● Data excerpts:
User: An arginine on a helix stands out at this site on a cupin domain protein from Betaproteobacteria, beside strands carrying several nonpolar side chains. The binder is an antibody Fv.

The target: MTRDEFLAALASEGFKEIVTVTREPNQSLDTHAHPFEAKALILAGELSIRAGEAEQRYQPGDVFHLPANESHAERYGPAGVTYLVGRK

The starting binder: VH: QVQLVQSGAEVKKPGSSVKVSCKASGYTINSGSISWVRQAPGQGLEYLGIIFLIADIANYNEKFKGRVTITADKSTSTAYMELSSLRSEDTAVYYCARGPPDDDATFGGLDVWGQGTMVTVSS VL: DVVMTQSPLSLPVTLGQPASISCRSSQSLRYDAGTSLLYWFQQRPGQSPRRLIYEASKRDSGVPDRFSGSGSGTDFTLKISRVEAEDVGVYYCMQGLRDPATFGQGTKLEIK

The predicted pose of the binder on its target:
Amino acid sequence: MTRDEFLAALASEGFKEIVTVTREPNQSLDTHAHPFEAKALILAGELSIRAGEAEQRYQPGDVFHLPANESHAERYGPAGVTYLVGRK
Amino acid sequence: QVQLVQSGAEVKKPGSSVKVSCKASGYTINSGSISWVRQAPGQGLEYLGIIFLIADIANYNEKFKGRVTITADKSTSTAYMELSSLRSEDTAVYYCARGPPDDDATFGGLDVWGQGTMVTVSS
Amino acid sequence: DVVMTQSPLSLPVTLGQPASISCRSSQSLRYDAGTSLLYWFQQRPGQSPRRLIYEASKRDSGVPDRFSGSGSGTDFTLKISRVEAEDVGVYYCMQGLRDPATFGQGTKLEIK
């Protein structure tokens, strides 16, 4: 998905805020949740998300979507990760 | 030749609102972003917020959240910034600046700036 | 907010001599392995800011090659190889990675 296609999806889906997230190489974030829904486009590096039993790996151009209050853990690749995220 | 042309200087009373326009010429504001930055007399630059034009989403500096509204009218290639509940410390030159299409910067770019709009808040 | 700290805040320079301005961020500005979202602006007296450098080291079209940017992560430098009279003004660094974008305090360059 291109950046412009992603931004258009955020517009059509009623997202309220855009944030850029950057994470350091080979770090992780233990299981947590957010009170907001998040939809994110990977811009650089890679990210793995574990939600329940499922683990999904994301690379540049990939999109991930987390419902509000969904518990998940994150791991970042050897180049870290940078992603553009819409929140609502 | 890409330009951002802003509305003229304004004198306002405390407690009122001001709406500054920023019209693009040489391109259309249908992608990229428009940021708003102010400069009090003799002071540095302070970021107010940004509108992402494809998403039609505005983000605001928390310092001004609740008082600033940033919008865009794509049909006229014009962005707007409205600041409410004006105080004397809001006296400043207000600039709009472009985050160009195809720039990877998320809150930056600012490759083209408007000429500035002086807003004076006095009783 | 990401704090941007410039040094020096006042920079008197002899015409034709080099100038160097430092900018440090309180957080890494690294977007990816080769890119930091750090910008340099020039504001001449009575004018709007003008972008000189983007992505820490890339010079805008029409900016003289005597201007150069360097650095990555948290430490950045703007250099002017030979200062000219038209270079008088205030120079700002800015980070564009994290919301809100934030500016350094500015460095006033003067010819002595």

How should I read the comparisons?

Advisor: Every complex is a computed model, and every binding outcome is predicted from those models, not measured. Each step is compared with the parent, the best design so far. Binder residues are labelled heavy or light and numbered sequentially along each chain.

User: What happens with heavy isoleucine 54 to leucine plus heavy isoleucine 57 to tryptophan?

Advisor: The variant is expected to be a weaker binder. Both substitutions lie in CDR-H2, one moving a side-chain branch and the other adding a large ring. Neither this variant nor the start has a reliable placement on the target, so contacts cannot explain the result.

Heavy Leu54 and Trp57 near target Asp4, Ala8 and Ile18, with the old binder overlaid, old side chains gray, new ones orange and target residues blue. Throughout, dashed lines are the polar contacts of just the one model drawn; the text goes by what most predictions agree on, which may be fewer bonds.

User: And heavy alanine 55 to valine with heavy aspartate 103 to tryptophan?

---

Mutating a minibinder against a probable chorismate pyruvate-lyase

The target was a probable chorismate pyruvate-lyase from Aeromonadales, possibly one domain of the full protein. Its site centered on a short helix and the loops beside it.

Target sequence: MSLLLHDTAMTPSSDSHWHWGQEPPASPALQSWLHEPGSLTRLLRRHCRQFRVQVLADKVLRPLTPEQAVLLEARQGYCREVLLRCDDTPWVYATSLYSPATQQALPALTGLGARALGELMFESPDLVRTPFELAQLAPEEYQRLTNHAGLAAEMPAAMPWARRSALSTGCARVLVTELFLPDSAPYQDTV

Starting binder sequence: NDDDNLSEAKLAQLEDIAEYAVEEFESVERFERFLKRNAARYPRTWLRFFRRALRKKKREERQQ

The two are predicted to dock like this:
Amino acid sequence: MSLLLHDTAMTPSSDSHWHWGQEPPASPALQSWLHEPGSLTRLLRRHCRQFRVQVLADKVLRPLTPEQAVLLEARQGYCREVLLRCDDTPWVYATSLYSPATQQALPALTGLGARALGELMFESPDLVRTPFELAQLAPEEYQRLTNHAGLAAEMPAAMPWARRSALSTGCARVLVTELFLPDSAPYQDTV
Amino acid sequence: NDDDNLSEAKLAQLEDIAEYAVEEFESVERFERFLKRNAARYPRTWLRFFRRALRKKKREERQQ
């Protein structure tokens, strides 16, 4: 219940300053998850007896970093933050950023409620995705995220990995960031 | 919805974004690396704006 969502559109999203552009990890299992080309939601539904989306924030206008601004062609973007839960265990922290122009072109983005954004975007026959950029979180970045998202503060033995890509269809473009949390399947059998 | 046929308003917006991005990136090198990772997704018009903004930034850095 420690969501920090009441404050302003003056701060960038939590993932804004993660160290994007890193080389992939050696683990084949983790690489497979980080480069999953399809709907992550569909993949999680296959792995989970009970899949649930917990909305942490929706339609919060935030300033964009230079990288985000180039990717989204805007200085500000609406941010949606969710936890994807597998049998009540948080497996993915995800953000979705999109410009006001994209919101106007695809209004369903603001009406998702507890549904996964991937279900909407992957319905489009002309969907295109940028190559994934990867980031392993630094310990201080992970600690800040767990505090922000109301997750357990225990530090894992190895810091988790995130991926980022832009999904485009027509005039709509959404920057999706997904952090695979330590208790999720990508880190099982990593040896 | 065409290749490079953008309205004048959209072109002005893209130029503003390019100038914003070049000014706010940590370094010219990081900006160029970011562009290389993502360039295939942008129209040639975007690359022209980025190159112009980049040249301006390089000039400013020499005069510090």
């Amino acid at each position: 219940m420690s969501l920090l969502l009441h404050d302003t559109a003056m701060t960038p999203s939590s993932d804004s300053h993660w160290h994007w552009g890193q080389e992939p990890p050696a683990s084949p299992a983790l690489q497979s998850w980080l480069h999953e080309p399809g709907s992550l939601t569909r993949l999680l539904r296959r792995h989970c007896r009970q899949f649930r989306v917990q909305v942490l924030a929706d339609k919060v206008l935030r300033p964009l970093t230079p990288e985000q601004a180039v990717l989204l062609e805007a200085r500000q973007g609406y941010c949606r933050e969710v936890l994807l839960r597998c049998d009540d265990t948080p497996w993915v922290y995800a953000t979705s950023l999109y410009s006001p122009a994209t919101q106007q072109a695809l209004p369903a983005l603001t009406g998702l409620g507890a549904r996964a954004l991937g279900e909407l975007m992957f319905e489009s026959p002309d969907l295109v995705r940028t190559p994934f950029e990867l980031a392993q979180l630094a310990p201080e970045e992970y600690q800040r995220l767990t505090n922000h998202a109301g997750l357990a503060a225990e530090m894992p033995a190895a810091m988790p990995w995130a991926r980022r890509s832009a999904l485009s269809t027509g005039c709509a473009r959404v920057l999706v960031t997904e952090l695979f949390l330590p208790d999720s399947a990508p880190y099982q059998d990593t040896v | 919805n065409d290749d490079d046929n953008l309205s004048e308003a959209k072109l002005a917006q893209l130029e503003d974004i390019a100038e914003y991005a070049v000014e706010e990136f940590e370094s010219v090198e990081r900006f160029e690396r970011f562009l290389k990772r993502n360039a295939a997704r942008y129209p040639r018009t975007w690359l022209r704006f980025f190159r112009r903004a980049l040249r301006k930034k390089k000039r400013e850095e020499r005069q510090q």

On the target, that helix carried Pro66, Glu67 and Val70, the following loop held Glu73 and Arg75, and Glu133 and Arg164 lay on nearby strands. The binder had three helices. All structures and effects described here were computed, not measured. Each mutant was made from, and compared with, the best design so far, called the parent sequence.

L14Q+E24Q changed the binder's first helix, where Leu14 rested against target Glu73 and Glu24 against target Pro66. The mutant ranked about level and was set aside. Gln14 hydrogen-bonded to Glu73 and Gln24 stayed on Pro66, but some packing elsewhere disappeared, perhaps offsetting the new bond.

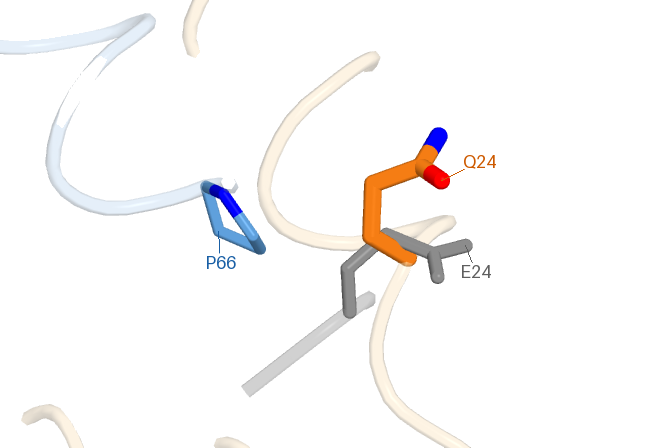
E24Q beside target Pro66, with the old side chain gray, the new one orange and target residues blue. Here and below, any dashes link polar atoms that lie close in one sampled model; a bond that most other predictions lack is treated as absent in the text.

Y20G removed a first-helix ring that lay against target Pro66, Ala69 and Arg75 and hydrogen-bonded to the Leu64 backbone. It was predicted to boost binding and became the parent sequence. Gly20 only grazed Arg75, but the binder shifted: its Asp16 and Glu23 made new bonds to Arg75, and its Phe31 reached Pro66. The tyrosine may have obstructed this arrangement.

● TASK DESCRIPTION: Wherever "beside" occurs in the entries above, copy the line it sits on.

● RESULT OF THE TASK:
User: An arginine on a helix stands out at this site on a cupin domain protein from Betaproteobacteria, beside strands carrying several nonpolar side chains. The binder is an antibody Fv.
The target was a probable chorismate pyruvate-lyase from Aeromonadales, possibly one domain of the full protein. Its site centered on a short helix and the loops beside it.
E24Q beside target Pro66, with the old side chain gray, the new one orange and target residues blue. Here and below, any dashes link polar atoms that lie close in one sampled model; a bond that most other predictions lack is treated as absent in the text.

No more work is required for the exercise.